Depuis septembre, plus de trois cents Juifs noirs ont annoncé leur intention de refuser tout ordre militaire de se présenter pour le service de réserve et accusent le gouvernement israélien d'entretenir le racisme sponsorisé par l'État à l'égard des citoyens d'origine éthiopienne.

Des soldats, parmi lesquels des combattants de toutes les brigades d'infanterie de l'armée israélienne ainsi que des unités de commandos les plus spécialisées, disent que tant que l'État ne respectera pas leurs droits civils, ils s'abstiendront de leur côté de remplir leurs obligations civiques.

En juillet, le San Francisco Bay View avait publié un reportage sur la recrudescence des rassemblements organisés par la communauté éthiopienne d'Israël.

Dès le printemps 2015, des manifestations spontanées à Jérusalem, tel Aviv et dans d'autres endroits ont brusquement replacé la communauté et ses inquiétudes à propos du racisme d'État au centre des conversations nationales.

Mais les responsables de ces protestations affirment que l'incapacité du gouvernement depuis à traiter de façon adéquate leur longue liste de doléances les a forcé à redoubler d'efforts dans leur combat et à prendre ce qu'ils appellent des "mesures extrêmes".

"Nous n'avons pas le choix.

Si nous ne ne faisons pas, personne ne fera attention à nous" explique Avishai Malson Tzaghon, l'u des porte-parole des nouveaux refuzniks éthiopiens.

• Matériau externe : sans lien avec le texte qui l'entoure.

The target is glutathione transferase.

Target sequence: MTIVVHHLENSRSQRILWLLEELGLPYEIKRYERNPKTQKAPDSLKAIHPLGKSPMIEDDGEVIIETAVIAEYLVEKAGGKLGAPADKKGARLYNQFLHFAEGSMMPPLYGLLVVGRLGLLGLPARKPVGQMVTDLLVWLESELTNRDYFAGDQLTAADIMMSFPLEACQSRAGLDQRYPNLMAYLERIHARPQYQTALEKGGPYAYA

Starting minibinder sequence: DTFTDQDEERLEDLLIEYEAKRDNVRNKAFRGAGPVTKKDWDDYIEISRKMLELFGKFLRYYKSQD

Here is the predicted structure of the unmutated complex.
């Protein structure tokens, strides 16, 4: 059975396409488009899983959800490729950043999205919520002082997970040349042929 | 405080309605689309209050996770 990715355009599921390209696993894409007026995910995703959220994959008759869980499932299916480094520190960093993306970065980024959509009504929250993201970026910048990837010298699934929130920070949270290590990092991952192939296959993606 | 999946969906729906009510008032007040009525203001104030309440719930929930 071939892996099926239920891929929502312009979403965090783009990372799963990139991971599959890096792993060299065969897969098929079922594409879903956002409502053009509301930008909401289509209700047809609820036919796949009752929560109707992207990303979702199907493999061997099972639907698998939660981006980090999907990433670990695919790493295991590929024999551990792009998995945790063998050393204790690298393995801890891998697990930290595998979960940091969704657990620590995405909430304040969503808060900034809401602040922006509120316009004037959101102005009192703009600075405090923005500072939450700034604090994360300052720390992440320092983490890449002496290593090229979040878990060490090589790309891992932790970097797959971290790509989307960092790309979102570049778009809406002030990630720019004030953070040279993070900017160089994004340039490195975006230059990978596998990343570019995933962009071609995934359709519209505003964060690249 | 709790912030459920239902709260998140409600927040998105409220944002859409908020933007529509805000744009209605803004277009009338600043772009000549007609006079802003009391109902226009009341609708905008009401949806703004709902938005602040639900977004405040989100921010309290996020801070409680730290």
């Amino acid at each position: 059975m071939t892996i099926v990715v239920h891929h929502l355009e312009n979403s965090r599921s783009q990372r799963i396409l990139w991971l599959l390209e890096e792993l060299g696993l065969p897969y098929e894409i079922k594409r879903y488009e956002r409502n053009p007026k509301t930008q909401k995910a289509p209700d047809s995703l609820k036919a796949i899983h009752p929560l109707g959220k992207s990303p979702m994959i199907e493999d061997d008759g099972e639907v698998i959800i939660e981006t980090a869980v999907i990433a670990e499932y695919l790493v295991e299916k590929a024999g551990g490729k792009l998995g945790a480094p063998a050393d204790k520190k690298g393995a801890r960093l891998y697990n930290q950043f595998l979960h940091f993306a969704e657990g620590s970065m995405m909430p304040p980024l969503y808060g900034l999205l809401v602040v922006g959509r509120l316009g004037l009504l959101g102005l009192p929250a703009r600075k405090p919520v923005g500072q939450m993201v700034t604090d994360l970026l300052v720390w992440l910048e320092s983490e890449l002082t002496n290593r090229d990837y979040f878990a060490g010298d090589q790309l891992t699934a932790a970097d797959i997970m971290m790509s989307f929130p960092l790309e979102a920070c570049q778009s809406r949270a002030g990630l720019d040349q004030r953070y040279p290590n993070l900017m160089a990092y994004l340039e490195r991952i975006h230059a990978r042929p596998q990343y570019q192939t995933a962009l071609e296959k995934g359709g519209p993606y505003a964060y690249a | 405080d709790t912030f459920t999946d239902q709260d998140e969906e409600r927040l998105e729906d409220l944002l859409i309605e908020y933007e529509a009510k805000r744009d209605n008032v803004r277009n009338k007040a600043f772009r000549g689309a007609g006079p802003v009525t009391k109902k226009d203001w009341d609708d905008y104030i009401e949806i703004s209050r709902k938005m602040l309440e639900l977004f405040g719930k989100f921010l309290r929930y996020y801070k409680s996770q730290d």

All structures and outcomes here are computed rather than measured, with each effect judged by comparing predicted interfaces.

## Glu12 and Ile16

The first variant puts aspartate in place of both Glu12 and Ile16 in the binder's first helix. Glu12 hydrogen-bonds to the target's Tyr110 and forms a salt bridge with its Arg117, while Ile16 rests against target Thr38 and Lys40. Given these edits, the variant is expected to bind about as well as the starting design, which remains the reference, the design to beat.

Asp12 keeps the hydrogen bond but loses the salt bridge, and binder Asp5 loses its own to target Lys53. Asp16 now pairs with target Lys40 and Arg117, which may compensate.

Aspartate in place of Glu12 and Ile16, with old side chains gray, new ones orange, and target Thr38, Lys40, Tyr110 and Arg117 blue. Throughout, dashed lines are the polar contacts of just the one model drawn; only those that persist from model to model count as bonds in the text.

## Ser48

Ce qui suit est une intervention en 12 épisodes d'Avishai Maison Tzaghon et de Jajaw Bimro, deux cas parmi les centaines d'israéliens juifs d'origine éthiopienne qui refusent d'accomplir leur devoir DE réservistes en raison du racisme institutionnalisé dont leur communauté fait l'objet.

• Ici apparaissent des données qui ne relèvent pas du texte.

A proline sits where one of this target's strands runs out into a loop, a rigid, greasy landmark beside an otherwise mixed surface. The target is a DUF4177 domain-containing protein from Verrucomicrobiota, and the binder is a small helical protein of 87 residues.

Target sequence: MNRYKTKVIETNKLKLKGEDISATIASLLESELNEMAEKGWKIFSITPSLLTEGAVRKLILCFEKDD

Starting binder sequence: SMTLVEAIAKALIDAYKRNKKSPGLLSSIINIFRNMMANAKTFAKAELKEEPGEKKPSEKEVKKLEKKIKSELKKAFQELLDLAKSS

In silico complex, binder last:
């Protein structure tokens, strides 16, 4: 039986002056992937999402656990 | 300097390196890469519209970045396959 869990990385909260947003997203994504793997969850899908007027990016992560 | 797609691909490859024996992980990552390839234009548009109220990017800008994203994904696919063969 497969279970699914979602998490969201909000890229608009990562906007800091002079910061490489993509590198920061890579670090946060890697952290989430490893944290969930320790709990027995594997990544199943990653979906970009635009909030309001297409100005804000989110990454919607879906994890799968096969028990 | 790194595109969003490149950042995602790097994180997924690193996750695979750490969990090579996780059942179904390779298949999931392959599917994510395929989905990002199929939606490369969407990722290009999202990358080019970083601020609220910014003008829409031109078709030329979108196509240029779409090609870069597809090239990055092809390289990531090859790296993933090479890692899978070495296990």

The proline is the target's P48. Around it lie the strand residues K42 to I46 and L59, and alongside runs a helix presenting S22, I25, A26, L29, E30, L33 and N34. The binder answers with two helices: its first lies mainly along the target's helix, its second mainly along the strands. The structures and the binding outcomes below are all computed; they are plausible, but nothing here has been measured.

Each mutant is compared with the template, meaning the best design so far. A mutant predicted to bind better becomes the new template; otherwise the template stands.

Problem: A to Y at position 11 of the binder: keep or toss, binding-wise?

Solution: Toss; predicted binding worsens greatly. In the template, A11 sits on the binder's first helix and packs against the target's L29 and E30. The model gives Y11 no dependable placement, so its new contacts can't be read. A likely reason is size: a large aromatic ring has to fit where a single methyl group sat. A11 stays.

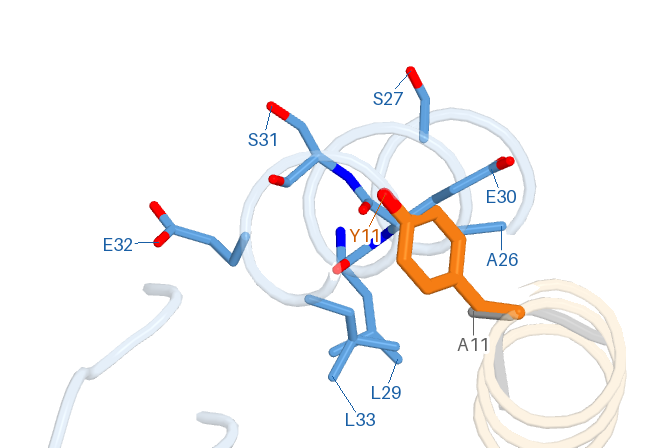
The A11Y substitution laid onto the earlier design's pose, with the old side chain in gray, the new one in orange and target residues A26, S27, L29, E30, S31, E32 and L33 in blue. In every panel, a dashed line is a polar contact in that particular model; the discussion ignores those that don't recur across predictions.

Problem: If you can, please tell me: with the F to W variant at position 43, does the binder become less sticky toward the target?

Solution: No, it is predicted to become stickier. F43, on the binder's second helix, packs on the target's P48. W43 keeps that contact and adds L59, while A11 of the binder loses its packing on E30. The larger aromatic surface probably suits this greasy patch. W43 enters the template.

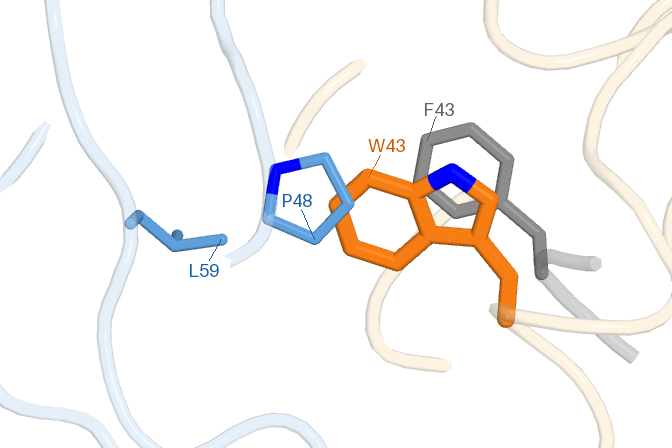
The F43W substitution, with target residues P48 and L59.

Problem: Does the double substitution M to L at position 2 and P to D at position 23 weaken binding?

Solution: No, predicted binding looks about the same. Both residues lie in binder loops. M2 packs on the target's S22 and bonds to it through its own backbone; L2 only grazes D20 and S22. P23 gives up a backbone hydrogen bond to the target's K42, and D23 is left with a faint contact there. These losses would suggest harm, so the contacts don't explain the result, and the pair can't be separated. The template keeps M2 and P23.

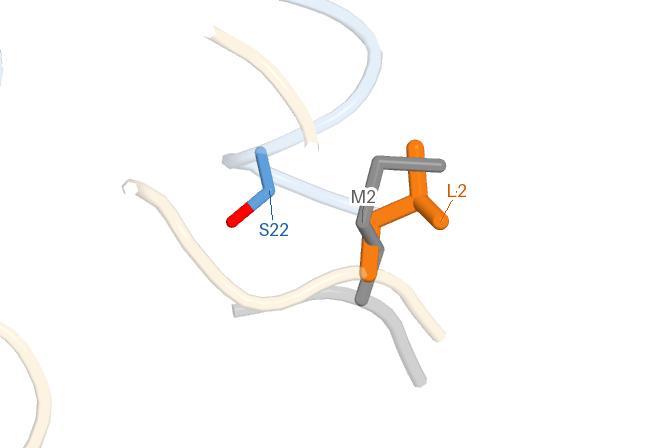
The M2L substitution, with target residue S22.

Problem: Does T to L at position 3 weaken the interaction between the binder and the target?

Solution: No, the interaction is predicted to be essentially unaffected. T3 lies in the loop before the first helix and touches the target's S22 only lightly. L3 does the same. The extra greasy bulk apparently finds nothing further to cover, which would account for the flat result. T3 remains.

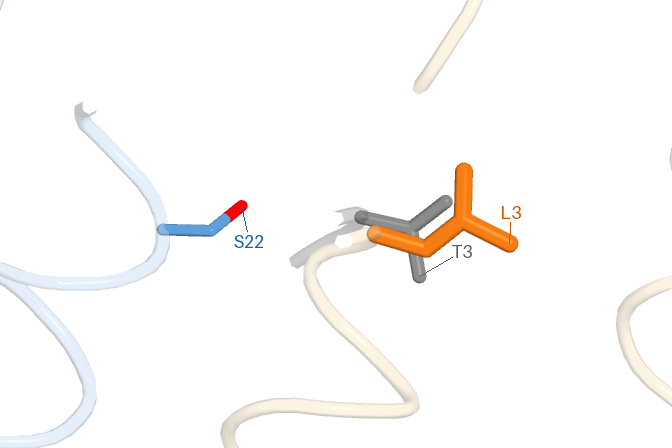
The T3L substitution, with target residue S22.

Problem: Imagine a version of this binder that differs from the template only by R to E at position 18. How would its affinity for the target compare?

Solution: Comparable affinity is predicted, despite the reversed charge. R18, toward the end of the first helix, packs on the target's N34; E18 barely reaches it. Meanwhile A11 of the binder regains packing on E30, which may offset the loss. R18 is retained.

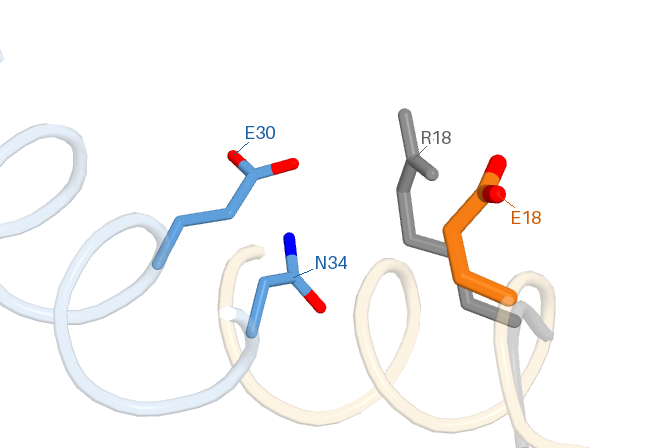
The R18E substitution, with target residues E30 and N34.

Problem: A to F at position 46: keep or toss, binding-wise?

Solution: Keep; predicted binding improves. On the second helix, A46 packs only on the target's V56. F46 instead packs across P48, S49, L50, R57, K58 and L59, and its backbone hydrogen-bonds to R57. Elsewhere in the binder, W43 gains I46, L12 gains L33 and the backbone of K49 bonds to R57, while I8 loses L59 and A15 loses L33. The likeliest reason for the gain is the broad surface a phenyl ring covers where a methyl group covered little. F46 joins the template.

Les 12 épisodes de ces interviews sont repris sur des vidéos individuelles que vous pourrez visionner ici.

Sans droits, "ne prenez pas la peine de nous parler d'obligations"

Tzaghon qui vient de Ramlé et Bimro, qui vit à Revohot, sont deux des trois cents et quelques israéliens d'origine éthiopienne qui ont attiré l'attention sur l'armée israélienne en disant qu'ils allaient ignorer les convocations qu'ils recevraient.

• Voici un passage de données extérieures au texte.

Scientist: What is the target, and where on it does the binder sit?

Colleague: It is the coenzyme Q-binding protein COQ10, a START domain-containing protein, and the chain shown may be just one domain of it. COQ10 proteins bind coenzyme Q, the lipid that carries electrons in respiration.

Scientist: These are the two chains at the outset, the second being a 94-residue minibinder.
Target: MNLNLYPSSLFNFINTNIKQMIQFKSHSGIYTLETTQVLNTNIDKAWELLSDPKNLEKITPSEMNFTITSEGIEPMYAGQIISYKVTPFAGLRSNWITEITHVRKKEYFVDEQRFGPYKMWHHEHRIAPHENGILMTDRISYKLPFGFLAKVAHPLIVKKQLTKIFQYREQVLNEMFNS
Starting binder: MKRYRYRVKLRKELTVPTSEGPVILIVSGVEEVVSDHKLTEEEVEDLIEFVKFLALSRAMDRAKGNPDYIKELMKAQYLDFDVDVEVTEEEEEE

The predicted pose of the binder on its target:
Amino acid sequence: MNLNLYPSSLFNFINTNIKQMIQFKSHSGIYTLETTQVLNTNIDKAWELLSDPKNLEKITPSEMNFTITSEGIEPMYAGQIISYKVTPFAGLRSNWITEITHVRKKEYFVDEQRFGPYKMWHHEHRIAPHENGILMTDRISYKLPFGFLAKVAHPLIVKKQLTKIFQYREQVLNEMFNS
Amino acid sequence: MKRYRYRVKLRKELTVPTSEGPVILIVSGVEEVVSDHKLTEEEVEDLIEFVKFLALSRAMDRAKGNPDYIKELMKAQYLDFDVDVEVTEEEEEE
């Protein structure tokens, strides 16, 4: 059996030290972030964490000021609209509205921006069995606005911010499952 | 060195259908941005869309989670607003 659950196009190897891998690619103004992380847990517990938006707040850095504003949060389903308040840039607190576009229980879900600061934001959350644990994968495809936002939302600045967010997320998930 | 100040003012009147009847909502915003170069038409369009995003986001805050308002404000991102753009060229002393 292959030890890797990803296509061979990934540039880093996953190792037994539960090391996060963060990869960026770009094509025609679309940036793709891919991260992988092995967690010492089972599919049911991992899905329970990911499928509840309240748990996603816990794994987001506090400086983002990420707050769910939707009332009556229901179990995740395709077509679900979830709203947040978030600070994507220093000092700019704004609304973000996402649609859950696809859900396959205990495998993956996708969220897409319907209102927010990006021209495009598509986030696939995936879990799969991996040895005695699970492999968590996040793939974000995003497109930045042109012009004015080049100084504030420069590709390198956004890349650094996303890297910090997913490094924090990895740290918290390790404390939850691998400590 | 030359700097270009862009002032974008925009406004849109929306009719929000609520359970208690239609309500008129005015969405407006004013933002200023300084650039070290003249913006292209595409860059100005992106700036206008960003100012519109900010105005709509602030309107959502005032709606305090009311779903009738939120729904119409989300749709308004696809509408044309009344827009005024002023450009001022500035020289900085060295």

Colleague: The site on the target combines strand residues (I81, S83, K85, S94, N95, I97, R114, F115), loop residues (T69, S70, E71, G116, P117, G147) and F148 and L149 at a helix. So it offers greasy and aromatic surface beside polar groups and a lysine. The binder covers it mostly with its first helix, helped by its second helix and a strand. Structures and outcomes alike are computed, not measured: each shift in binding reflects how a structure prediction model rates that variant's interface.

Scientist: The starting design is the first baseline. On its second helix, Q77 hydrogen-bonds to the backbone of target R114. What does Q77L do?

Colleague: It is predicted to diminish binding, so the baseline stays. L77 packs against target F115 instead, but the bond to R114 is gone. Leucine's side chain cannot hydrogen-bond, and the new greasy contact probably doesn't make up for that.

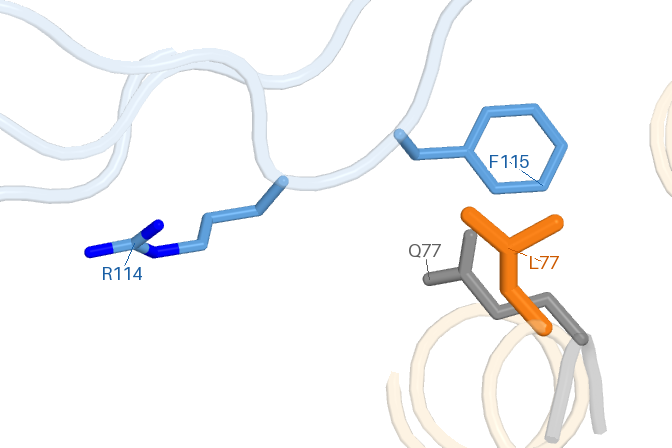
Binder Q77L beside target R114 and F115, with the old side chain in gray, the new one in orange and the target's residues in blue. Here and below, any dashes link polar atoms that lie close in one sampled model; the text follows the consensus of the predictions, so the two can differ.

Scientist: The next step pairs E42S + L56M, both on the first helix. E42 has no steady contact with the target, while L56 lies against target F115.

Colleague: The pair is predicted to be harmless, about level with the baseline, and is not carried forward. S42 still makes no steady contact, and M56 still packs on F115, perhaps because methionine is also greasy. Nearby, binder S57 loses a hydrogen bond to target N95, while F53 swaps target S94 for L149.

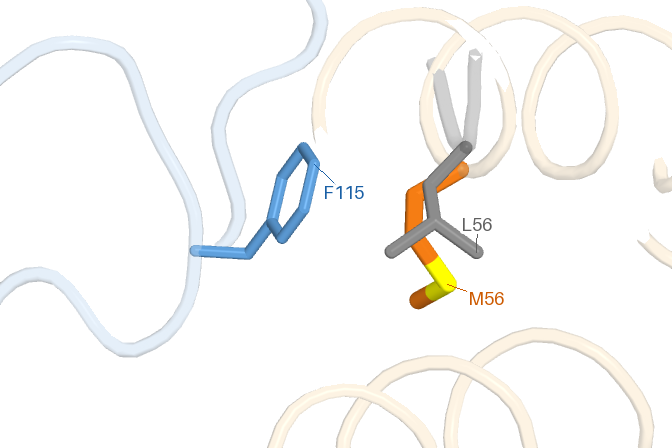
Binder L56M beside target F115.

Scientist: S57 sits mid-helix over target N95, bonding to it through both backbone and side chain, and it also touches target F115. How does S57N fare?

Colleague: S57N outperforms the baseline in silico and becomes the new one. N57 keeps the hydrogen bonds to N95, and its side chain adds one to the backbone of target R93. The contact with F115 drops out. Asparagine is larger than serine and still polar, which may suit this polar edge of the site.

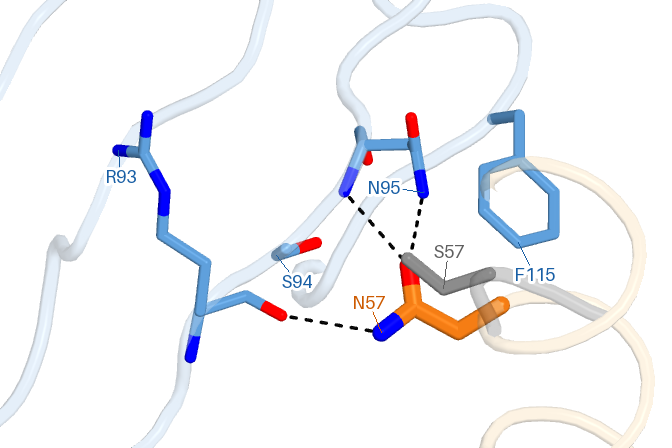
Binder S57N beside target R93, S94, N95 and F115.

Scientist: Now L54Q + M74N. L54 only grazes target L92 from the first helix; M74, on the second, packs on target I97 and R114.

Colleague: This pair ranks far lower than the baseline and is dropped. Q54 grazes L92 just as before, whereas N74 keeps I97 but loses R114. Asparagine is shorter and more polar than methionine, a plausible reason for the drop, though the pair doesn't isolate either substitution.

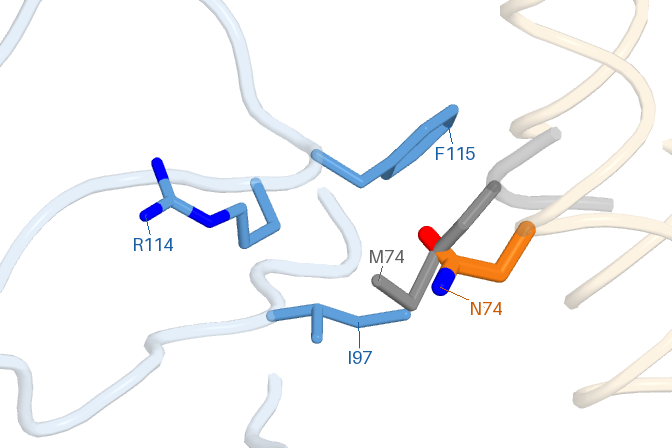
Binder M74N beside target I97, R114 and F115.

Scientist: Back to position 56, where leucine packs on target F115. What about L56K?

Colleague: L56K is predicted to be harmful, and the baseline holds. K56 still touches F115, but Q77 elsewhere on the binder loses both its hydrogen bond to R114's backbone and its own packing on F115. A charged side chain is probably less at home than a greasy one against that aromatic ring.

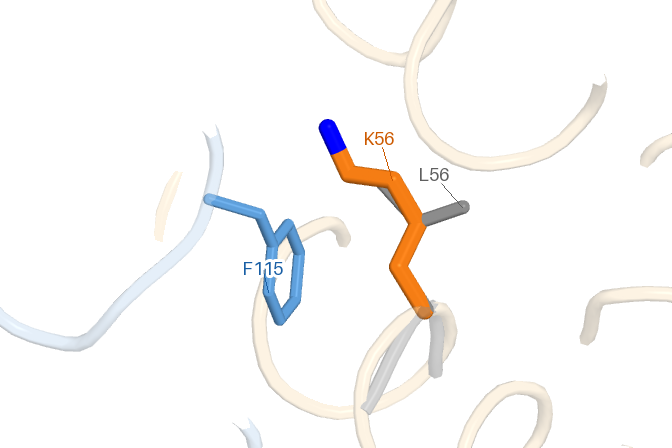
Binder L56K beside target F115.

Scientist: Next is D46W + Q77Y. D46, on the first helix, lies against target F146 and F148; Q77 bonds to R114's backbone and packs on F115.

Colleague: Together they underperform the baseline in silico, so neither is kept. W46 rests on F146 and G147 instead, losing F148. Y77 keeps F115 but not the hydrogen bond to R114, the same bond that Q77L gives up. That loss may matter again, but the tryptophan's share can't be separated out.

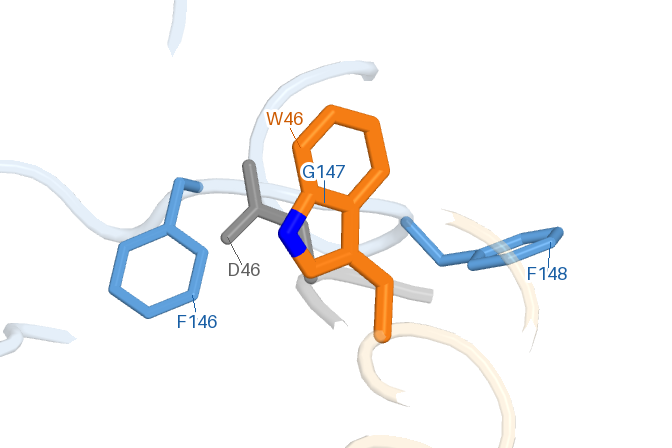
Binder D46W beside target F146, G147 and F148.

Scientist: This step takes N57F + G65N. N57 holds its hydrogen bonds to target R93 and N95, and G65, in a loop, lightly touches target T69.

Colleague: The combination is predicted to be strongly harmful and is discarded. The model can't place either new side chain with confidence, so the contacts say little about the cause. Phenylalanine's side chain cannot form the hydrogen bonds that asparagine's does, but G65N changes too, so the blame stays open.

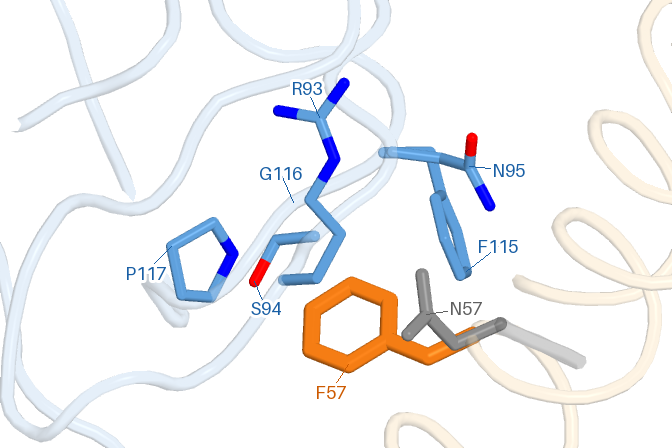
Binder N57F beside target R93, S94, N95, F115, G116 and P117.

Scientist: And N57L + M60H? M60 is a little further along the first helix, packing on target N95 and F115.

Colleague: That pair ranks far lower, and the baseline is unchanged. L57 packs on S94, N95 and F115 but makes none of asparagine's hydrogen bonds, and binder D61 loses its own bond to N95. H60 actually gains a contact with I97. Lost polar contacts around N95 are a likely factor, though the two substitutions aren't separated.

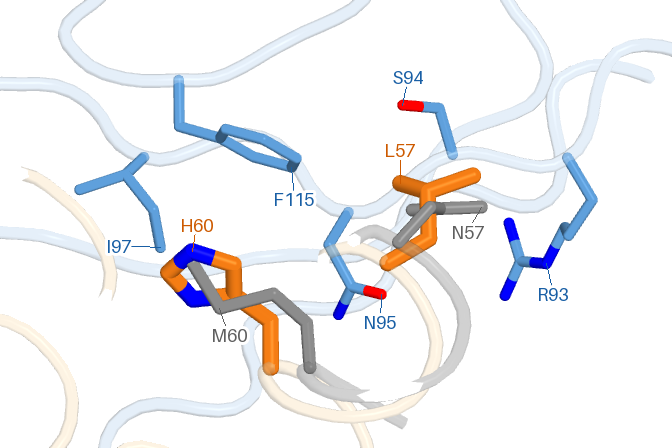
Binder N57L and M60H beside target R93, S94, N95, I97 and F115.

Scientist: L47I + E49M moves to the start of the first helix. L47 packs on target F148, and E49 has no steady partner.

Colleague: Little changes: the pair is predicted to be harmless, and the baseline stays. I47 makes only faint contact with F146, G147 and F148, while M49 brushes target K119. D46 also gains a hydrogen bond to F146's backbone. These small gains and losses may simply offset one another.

Au début de ce mois, tout en prenant un café au centre communautaire de la ville de Lydda, Tzaghon, 35 ans, et Bimro, 30 ans, ont expliqué au San Francisco Bay View les raisons pour lesquelles ils avaient servi dans l'armée israélienne jusqu'à présent et les raisons pour lesquelles ils refusaient de le faire désormais.  

"Certains de nos proches ont parcouru de grandes distances à pied en passant par le Soudan.

Beaucoup sont morts en cours de route.

Des hommes, des femmes et des enfants. 

Afin de rallier la terre d'Israël.

Afin d'arriver à Jérusalem", explique Bimro.

De même que les  juifs éthiopiens voulaient consentir à des sacrifices suprêmes pour se recaser en Israël dans les années 1980, ils ressentaient également d'envoyer leurs fils  et filles dans l'armée dès leur arrivée.

"Nous nous sommes engagés suite à un sentiment de finalité, venu de l'intérieur.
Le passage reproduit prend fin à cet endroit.